だって、今まで一度も話したことが無かった相手でしたし、

何より同性の方ですからどう対応していいのか分からなかったのですけれど、

それでも何とか返事をしなければと思い必死になって考えてみた結果、

一つの結論に辿り着いたので思い切って言ってみることにしました。

「いいですよ」

そうすると彼女は嬉しそうな表情を浮かべながら微笑んでくれましたのでホッと一安心していたのですが、

その直後にとんでもないことを言い出しましたので驚きを通り越して呆然としてしまいましたが、

そんな私に構うことなく話を進めていきましたので止める間もありませんでしたけど、

結果的に付き合うことになりましたから良しとしましょう。

「じゃあ、今日から恋人同士だね、よろしく」

「はい! こちらこそよろしくお願いします!」

こうして私達の関係は始まったのです。

それからというもの毎日のように競輪場に通うようになっていましたが、当然と言えば当然の結果なのですけど、全く勝てる気がしませんし、

そもそもレースにすら出場できない状況なので完全に諦めモード全開でいたのですが、

そんな時に彼女から提案があったんです。

「私と一緒に練習しない?」

「えっ、いいんですか?」

「うん、勿論!」

そんなやり取りを経て練習をすることになったのですが、

最初のうちは殆どのレースで最下位とか三着でしたし勝てませんでしたけど、

それでもめげずに頑張った結果少しずつですが勝てるようになってきたので嬉しかったです。

「やったー、ついに優勝できたよ!」

嬉しくて思わずガッツポーズを取りつつ叫んでしまいました。

そんな様子を見ていた彼女が微笑みながら声を掛けてきました。

「おめでとう、凄いじゃない!」

と言って褒めてくれる姿が嬉しかったですけど、

それよりも優勝したという事実が嬉しいという気持ちの方が勝っていたこともあって素直に喜ぶことができました。
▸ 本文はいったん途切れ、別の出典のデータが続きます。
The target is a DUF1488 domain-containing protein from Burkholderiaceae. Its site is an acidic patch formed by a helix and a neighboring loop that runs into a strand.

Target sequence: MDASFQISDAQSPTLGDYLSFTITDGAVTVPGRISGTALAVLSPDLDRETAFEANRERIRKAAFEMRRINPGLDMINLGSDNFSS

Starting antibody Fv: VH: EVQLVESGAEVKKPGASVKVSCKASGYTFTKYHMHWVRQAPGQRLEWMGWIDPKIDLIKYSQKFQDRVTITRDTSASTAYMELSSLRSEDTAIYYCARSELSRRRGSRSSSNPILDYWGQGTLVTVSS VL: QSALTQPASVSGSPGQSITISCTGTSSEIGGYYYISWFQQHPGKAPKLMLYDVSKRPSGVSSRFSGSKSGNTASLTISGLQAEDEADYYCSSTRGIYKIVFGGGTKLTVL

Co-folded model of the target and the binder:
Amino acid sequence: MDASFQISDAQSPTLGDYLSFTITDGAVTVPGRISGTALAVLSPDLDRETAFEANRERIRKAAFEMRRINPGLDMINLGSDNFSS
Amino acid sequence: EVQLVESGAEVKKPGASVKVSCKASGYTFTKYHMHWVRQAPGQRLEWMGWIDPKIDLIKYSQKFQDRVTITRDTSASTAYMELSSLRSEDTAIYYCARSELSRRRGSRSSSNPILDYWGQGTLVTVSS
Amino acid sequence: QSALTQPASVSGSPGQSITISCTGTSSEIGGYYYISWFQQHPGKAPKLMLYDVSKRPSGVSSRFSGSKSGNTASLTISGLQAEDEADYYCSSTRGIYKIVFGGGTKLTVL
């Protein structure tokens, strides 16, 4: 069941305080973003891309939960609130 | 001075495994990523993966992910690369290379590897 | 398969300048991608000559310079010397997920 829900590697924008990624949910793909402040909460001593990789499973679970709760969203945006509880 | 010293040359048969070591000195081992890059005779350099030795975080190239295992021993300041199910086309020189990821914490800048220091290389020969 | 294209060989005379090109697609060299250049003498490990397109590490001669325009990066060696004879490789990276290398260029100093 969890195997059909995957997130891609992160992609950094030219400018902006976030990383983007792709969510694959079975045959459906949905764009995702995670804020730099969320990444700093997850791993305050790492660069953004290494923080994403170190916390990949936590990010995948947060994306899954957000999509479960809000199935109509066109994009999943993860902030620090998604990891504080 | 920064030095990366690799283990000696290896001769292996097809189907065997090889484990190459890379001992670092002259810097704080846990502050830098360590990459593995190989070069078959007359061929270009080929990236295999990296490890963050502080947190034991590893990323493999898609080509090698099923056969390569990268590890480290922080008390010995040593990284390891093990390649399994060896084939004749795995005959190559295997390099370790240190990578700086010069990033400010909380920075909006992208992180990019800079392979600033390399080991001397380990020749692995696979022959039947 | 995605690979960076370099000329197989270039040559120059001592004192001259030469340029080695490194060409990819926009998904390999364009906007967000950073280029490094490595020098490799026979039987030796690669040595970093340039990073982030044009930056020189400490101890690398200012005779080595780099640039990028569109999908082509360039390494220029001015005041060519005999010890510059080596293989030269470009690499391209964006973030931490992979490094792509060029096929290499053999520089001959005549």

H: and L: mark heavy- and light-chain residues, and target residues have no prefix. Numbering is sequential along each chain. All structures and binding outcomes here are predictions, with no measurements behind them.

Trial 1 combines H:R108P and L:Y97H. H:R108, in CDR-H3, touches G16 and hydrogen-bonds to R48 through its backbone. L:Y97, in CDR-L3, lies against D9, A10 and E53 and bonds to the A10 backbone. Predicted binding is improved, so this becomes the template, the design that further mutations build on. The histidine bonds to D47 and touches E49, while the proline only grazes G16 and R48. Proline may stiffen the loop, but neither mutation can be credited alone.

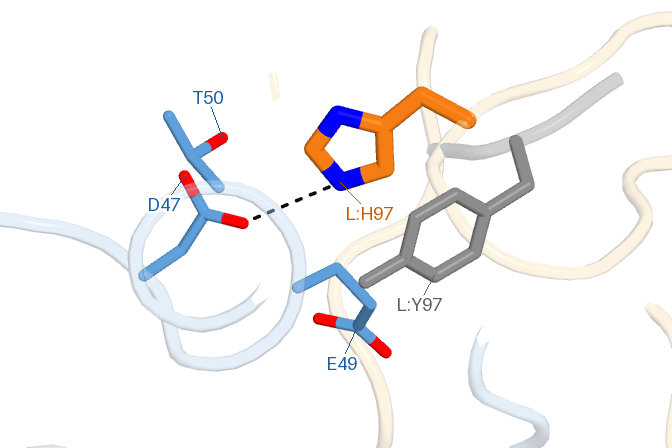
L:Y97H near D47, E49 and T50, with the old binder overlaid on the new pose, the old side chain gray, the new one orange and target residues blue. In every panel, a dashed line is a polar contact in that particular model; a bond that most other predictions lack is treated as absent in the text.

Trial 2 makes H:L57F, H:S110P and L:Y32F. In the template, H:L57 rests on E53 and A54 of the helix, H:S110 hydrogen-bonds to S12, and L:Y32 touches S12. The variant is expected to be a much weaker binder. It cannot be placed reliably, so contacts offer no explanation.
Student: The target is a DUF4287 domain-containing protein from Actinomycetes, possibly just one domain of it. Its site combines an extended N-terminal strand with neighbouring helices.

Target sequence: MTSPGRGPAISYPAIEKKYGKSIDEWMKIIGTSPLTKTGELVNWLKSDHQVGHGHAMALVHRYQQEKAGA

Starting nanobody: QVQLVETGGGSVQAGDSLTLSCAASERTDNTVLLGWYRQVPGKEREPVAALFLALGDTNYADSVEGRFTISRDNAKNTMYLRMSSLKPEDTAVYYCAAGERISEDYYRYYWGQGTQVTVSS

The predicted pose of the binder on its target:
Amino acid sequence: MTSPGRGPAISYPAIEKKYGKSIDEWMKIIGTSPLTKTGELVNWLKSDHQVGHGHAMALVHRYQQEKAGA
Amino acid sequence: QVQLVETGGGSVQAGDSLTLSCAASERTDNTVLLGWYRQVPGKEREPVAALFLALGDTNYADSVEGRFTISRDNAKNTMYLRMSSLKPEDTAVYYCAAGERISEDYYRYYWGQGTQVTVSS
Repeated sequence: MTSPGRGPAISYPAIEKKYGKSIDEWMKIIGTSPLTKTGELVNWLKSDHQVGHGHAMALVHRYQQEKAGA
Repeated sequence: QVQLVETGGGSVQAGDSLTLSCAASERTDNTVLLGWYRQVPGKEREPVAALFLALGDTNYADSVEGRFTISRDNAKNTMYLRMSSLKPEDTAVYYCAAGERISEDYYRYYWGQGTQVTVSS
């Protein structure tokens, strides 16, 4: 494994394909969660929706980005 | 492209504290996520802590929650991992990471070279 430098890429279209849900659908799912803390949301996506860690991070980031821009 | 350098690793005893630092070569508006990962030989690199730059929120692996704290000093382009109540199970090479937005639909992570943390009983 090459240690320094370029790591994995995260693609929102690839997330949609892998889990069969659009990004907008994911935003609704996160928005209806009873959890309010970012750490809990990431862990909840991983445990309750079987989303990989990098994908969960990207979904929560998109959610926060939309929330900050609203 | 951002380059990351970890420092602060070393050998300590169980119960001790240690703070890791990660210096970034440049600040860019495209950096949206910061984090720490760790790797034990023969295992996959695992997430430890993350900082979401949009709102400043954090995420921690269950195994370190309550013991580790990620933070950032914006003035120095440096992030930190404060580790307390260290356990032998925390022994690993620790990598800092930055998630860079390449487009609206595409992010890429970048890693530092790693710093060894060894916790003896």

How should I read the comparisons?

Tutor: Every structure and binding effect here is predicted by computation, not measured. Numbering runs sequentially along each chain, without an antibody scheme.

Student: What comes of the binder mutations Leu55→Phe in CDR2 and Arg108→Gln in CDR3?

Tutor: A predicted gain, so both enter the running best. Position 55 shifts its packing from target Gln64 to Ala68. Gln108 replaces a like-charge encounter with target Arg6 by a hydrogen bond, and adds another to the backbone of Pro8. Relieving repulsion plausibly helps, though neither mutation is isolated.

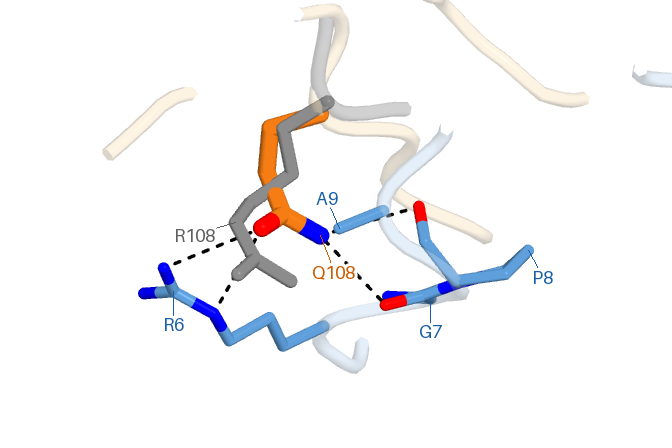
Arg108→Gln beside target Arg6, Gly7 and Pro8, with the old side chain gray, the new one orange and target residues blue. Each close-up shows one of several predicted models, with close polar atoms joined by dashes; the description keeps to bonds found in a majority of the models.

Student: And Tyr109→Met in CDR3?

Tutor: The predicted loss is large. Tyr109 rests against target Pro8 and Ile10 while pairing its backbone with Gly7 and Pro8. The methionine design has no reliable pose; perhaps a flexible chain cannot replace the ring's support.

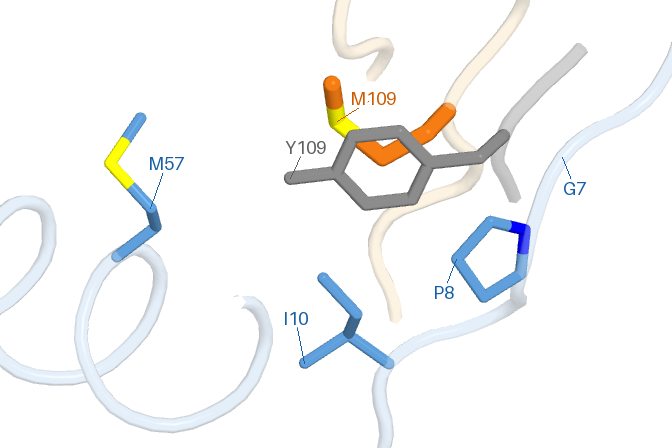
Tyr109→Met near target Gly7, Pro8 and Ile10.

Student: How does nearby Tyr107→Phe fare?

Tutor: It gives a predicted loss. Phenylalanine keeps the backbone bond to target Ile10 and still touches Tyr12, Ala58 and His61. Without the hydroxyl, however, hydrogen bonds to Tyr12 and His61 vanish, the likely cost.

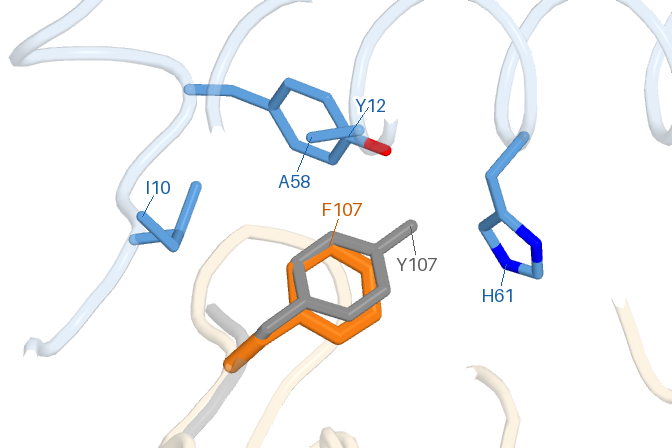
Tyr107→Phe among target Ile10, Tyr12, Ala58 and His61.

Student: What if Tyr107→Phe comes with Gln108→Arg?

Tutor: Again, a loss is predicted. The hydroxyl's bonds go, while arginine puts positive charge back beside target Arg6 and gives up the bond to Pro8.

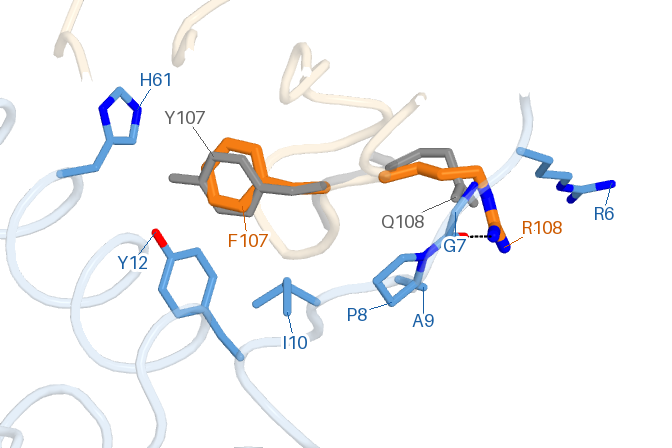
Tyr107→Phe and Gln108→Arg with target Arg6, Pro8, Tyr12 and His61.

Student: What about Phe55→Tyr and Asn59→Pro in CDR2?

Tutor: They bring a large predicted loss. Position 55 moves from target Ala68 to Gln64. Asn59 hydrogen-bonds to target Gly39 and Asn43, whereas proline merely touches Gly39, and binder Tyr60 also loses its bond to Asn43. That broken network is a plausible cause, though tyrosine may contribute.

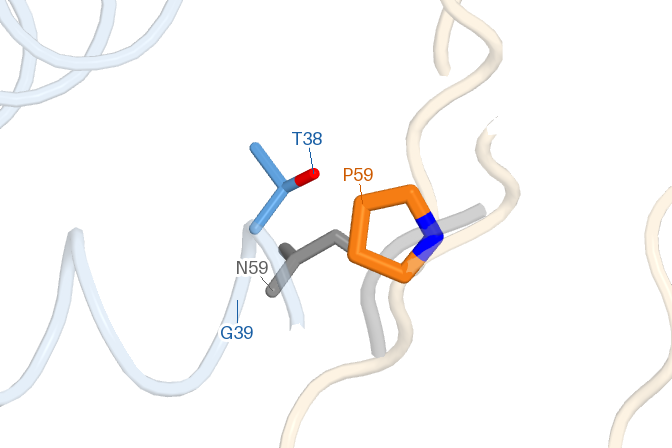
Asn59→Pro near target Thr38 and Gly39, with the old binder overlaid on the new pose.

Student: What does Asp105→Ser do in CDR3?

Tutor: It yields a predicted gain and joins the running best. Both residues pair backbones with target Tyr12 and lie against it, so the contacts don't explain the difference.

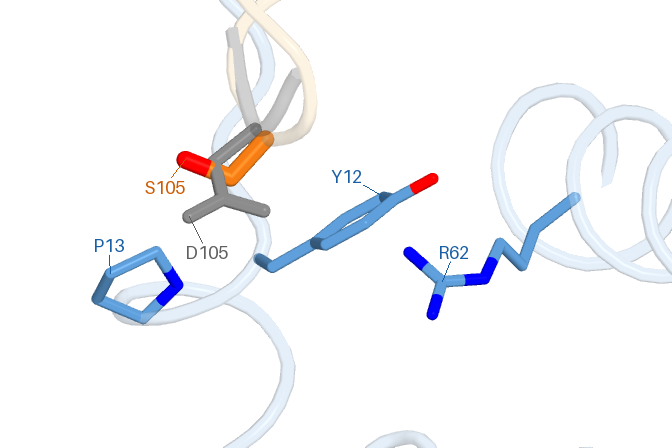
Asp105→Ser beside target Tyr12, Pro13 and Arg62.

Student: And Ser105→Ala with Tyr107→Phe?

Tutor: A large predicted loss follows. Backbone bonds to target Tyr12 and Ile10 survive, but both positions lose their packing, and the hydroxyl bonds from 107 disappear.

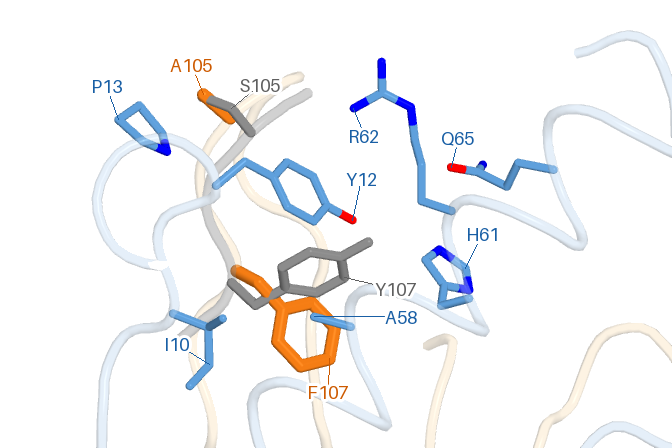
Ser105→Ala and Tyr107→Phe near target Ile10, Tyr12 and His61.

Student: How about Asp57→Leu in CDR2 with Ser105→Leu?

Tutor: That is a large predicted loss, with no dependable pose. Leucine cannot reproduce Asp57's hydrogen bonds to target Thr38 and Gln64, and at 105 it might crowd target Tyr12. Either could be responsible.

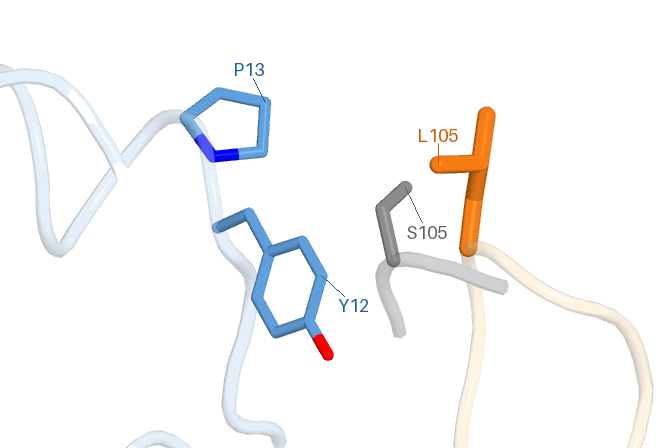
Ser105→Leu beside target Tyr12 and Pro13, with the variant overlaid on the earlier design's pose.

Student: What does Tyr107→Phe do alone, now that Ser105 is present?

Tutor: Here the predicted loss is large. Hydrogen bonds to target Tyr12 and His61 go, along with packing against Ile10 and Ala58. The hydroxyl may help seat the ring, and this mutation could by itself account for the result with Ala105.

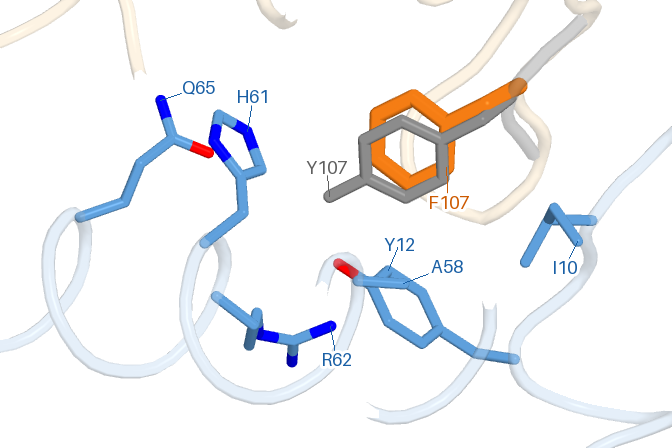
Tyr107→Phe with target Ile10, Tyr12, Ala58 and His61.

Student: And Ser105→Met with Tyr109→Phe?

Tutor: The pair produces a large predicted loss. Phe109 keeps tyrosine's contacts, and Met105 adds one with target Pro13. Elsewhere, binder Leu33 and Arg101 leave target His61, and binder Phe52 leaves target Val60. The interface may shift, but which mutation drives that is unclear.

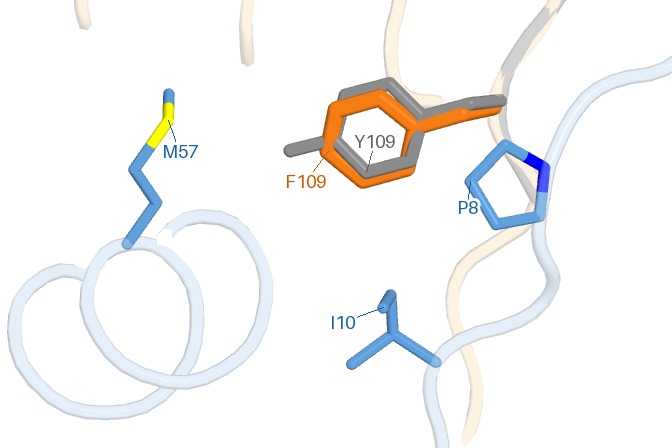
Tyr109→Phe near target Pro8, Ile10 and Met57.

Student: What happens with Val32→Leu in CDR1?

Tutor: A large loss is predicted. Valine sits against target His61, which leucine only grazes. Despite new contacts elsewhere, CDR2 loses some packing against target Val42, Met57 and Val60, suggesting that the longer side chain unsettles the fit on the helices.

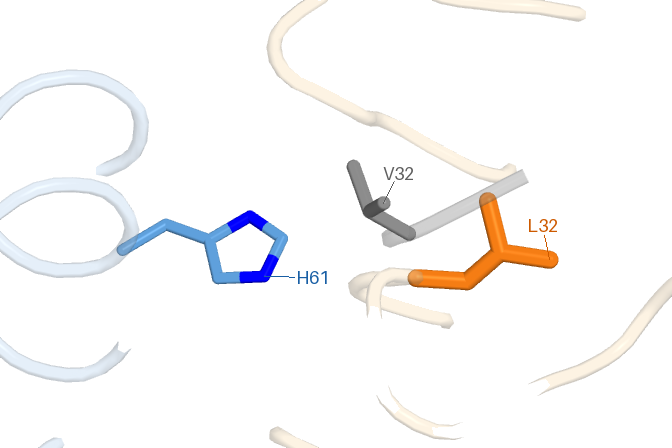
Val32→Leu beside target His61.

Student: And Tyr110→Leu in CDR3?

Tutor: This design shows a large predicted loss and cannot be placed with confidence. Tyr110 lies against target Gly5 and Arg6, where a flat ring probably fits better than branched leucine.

それからというもの毎日競輪場に通い詰めるようになったことで段々と実力をつけていき、

遂に念願であった優勝を勝ち取ることができたのです。

その時の喜びと言ったら言葉に表せないほどでした。

とにかく嬉しすぎて涙が出る程でしたが、それも無理はないでしょう、

だって生まれて初めて手にした勝利なんですから嬉しくないはずがありません。

「これで目標達成ですね、おめでとうございます!」

彼女が祝福の言葉をかけてくれたのでお礼を伝えつつ、

今後はどうするのかって尋ねたら、どうやらこのまま選手を

続けるかどうか悩んでいるみたいだったので、思い切って聞いてみることにしたんです。

そうすると、意外な答えが返ってきました。

「確かに選手を続けていきたいとは思うんだけど、まだ踏ん切りがつかないんだよね」

それを聞いて納得しました、確かにその気持ちはよく分かりますから、

でもやっぱり続けたいという思いもあるのでしょう、

だからこそ迷っているという訳で、だったら私が背中を押してあげようと思いこう伝えたのです。

「そんなに悩む必要はないと思いますよ、やりたいと思ったらやるべきだと思います、

後悔しないように全力で取り組んでみて下さい、応援していますから」

そう言うと、ようやく決心がついたのか表情が明るくなりました。

その様子を見てホッとしたと同時に、私も頑張らないといけないと思いました。

だって彼女のおかげでここまで来れたんですから、

私だって彼女に負けないくらい努力しないといけませんよね?

そう思いながら気合いを入れ直すのでした。

それからというものより一層練習に励むようになったのですが、

ある日のこと、私はいつも通り競輪場に来ていたんですが、そこで思わぬ出会いを果たしました。